No es la primera vez que esto pasa ni será la última. El proceso es más o menos el siguiente. Se advierte en principio la potencia de una palabra que entonces se transforma en concepto, en herramienta conceptual. Una vez que se cruza ese umbral, se advierte otra cosa: todo lo que se está dejando afuera. Entonces la palabra que se volvió concepto adquiere características imperiales: sale a conquistar territorios. El reino del archivo, en este caso, se expande hasta comerse todo: siempre será posible decir que en cierta forma, hasta cierto punto, de alguna manera, visto así, en cierto sentido tal cosa es un archivo o forma parte de un archivo o del archivo. Y entonces todo es archivo y el archivo es todo. ¿Por qué? Porque todo pensamiento que diga que el archivo es tal cosa y no tal otra podrá ser y será acusado de clásico, frente a la potencia informe de la novedad.
El archivo, cargado históricamente en su misma sonoridad de una cosa mohosa y húmeda, tomó aire. Se recordó su etimología y su historia política. Derrida nos regaló la paradoja hermosa que mantendrá siempre vivo al archivo (tanto a la cosa como al concepto, si es que vale la diferencia): el archivo existe no a pesar de que hay destrucción y olvido, sino justamente porque hay destrucción y olvido. Queda el archivo porque lo demás se perdió, no pese a la pérdida. Entre la segunda mitad del siglo XX y lo que va del XXI se cultivó el archivo de todas las formas posibles, se lo trabajó, se lo estudió, se lo criticó y se lo reconfiguró una y mil veces.
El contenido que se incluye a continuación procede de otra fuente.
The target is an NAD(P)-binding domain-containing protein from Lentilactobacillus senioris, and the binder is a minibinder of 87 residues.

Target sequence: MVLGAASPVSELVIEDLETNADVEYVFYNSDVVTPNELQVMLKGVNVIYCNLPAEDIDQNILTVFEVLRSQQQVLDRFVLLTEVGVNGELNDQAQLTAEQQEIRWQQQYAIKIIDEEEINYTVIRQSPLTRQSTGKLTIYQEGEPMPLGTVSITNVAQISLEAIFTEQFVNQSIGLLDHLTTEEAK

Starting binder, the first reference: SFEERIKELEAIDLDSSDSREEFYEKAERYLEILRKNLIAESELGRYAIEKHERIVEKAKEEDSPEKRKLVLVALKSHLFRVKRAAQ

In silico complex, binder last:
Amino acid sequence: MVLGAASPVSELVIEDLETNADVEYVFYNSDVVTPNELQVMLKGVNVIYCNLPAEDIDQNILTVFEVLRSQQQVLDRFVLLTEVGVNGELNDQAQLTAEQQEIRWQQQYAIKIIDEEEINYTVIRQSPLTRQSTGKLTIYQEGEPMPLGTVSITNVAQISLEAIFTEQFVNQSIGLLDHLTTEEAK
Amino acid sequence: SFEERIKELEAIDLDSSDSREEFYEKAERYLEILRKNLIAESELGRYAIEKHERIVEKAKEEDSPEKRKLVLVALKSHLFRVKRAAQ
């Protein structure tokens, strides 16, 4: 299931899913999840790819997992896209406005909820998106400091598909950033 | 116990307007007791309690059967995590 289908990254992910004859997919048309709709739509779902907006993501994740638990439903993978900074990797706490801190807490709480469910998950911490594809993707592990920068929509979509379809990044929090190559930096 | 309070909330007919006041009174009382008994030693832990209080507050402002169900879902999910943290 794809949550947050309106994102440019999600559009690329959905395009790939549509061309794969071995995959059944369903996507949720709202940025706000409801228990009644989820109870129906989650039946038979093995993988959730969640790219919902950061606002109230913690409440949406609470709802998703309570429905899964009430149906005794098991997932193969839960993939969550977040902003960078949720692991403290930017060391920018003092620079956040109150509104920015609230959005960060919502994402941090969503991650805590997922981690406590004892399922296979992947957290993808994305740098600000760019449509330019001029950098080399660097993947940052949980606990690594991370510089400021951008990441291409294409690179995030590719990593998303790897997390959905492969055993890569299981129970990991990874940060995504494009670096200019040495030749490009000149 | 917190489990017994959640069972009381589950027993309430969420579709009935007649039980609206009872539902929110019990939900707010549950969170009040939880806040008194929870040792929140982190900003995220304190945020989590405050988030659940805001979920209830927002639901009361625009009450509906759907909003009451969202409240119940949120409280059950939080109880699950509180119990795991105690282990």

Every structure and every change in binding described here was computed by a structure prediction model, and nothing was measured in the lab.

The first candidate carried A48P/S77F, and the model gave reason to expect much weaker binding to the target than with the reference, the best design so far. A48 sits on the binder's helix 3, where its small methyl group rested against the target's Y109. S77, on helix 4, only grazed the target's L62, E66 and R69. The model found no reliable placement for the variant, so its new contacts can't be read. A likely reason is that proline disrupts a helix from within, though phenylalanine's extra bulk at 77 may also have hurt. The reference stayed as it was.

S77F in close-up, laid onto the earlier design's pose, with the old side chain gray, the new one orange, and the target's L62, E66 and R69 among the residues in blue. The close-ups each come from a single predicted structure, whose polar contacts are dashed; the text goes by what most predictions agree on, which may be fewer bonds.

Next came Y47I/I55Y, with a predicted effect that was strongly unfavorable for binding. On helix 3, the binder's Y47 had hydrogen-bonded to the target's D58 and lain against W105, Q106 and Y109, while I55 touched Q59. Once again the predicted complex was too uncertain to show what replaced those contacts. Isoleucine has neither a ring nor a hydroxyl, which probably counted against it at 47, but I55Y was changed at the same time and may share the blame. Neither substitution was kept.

Empezó a existir el mundo del archivo y sus alrededores, cada vez más amplios, cada vez más complejos, cada vez más lejanos.
A la vez, otra lógica empezaba a desarrollarse de forma un tanto subterránea y casi por necesidad. De a poco, en el mucho abarcar, el archivo se diluyó entre todo lo demás. En algún momento, o mejor en un periodo, porque estas cosas pasan de a poco, el concepto se infló tanto, fue y es tantas cosas, que ya no explica casi nada, casi no interpela, no abre casi nada nuevo, casi no molesta. Y por la dinámica de la academia, pareciera que eso hizo que se redoble la apuesta: más archivo, más refutaciones de definiciones de archivos, más verdaderas definiciones, más ampliación y clarificación de un concepto que ya casi nos ha dicho todo lo que podía, más conceptos paralelos, más de todo.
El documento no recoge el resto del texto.